The national park is enormous, and it would take months to explore. My friends Matt and Kate and I picked a modest route, up the main valley from Terelj village, and then climb the ridge line to see how far we could go before turning for home.
The first hurdle leaving the village is a thigh deep river that feels about 5C degrees. We were heartened by seeing a Mongolian family drive their Prius through it, but there was still a bit of suffering for three minutes as we slowly waded across. After that it was just a very long walk up an open valley. We followed a dirt road, and passed ger camps and cattle the whole way, until we finally turned off for our climb onto the ridges.
The stand-out highlight was when an ambitious Mongolian driver tried to take his Landrover through a river crossing that turned out to be just a little too deep in the middle. He floated slowly away until the truck sank to the bottom of the river and stopped moving. We were on the verge of jumping in to help, but he scrambled out at the last moment and was able to swim the last couple of metres to the bank.
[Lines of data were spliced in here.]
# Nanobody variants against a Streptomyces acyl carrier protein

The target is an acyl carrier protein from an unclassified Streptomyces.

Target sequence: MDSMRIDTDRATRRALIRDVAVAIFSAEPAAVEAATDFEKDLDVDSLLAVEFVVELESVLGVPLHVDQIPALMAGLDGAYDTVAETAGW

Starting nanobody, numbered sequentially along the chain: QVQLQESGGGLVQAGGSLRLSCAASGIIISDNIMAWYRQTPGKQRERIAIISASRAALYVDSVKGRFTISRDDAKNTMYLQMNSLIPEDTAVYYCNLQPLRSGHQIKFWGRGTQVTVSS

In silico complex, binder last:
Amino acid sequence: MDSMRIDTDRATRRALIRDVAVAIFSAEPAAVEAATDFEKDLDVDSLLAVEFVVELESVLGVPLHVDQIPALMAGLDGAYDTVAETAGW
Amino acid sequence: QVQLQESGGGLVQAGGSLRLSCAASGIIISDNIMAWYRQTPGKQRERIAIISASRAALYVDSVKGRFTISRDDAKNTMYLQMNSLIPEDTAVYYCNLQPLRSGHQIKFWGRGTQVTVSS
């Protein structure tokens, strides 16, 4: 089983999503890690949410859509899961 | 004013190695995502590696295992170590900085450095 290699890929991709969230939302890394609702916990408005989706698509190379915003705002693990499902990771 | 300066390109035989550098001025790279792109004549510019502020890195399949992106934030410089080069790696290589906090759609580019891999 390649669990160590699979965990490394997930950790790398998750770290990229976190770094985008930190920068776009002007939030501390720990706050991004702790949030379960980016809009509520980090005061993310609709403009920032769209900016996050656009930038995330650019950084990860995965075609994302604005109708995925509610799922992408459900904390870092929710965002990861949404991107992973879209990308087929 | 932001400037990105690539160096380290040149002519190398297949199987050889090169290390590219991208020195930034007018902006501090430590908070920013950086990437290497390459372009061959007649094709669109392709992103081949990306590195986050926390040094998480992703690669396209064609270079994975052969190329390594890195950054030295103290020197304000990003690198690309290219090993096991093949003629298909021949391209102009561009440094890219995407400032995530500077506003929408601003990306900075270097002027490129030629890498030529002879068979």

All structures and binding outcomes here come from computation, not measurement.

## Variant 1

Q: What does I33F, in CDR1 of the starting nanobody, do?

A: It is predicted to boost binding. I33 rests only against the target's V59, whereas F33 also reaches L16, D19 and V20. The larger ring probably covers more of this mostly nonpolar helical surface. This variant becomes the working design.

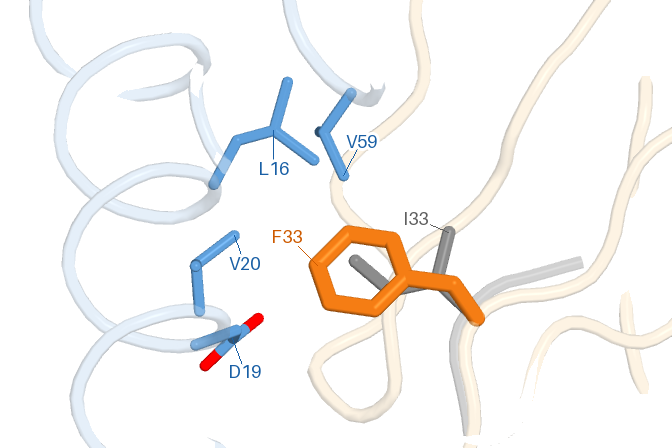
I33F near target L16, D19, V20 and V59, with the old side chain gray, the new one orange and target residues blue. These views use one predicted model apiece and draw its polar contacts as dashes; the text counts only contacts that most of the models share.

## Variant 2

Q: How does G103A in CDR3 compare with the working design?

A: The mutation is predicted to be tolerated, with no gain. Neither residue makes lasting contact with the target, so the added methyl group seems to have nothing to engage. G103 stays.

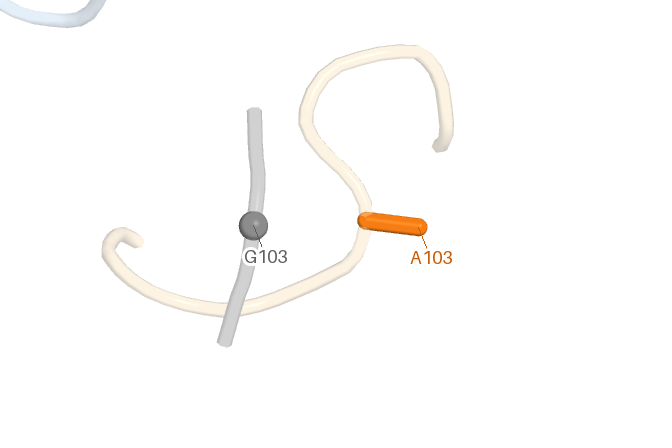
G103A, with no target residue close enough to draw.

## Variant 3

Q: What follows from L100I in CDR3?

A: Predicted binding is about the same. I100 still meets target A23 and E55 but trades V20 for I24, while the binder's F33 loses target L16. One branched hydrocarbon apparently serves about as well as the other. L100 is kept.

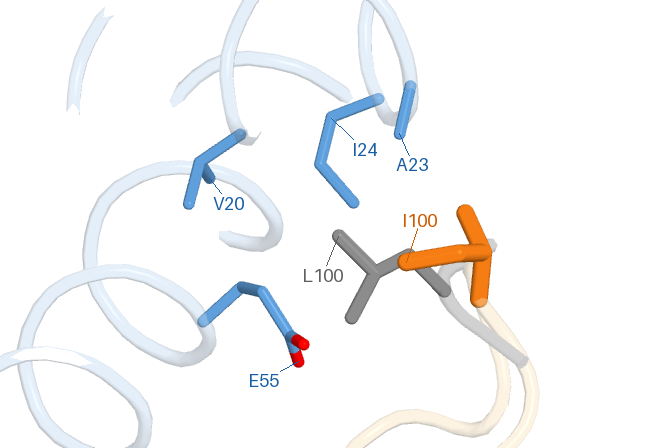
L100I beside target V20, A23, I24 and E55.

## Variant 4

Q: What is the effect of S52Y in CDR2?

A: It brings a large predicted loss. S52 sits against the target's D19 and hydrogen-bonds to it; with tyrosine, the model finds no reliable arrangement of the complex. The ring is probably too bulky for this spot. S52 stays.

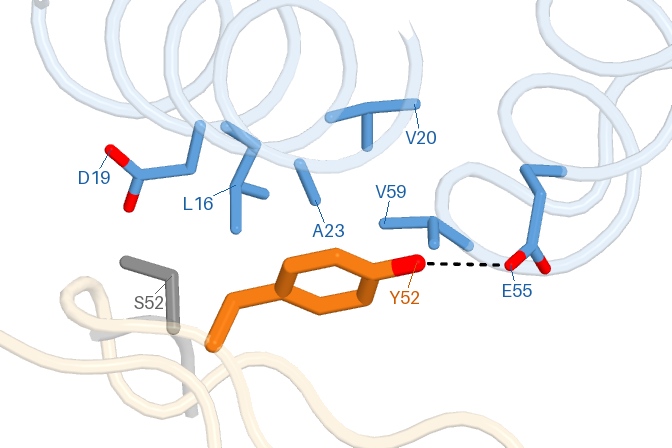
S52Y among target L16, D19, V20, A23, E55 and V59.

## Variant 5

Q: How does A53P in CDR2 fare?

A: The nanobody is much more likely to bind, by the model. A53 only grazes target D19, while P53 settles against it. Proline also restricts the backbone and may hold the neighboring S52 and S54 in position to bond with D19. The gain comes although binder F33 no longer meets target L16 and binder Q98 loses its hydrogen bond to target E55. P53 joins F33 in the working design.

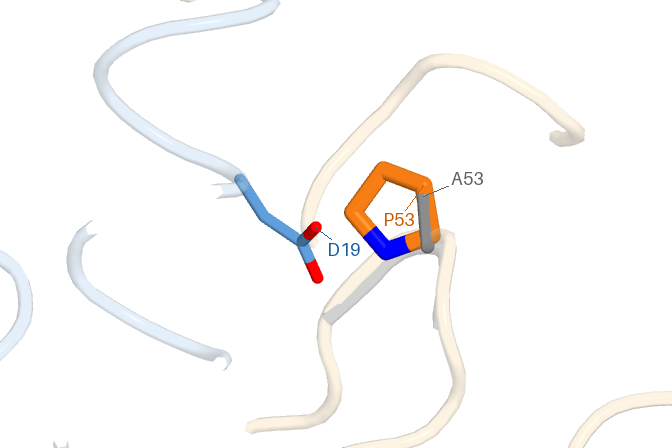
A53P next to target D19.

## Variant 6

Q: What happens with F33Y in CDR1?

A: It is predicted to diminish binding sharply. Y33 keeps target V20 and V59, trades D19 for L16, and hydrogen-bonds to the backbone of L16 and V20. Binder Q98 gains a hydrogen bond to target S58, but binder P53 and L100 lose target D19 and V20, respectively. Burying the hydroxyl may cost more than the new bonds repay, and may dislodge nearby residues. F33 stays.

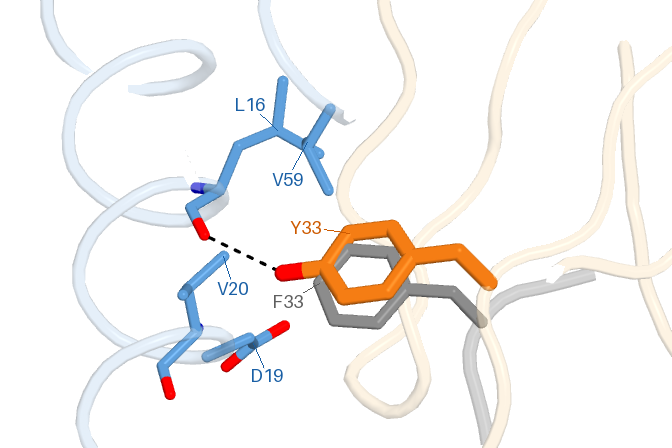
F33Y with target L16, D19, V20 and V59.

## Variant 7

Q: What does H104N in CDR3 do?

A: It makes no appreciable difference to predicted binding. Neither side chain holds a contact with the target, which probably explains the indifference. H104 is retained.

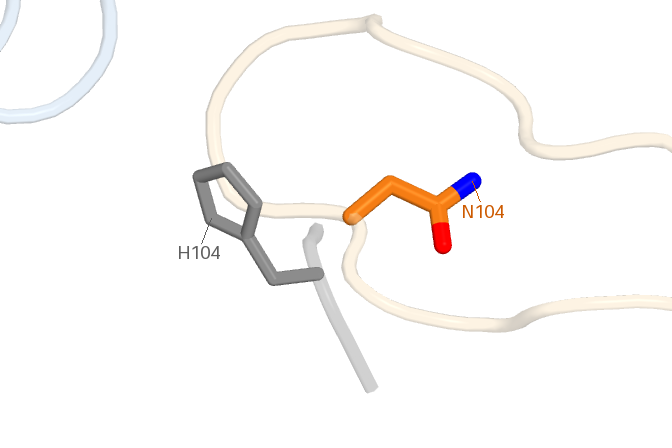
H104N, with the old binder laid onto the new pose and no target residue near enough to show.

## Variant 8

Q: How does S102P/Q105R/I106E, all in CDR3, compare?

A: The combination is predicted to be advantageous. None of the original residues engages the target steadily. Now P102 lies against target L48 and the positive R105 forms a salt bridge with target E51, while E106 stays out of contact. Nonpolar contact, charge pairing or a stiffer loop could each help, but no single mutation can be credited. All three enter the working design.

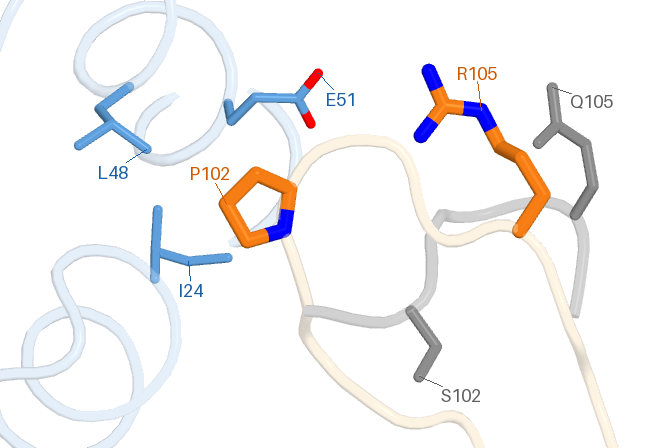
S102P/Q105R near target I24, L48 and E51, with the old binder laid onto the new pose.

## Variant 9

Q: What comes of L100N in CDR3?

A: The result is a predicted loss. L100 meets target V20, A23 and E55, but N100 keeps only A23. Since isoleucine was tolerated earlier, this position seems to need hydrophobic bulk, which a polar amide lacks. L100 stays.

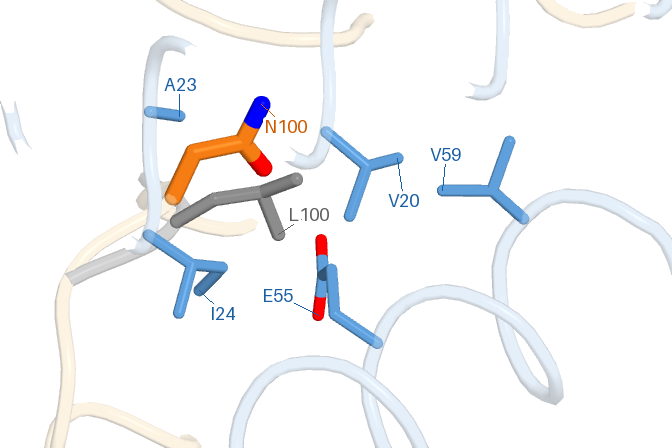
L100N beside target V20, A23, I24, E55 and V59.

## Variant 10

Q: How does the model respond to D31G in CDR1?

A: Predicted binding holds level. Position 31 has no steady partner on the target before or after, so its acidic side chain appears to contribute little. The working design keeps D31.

On our way back the next day we got to see not one, but two more trucks get drowned in the same crossing! I don’t want to apply our western nanny state approaches to the freedom of Mongolia, but I think that river justified a warning sign if ever one has.
Our progress up the valley was hard going on a 30C day. Coming from New Zealand I am much more used to walking in wild forests than open fields, so it was a little dull to start with. The ridge line gave us a much better chance to get a good view and find a few trees away from the road. The only downside was thousands of flies, both the annoying buzzing kind and the large biting kind. It was easily the worst fly plague I have ever seen, and I’ve spent four years living in Australia!
The hike was great, even if we didn’t stop moving for two days to keep the flies off us, and spent all our resting minutes zipped up in our tents. The scale of the park is so large it needs more than three days to see anything meaningful, but it is great if you just want to hang out. Apparently the flies are only really bad in summer, and in our part of the park. Ironically there were far fewer in the farmed areas.
Oh yeah, the other downside was some damned rats or squirrels or something that nibbled holes in the bottom of my tent. I brought a very limited supply of duct tape with me to Mongolia, and I’ve used most of it patching the holes!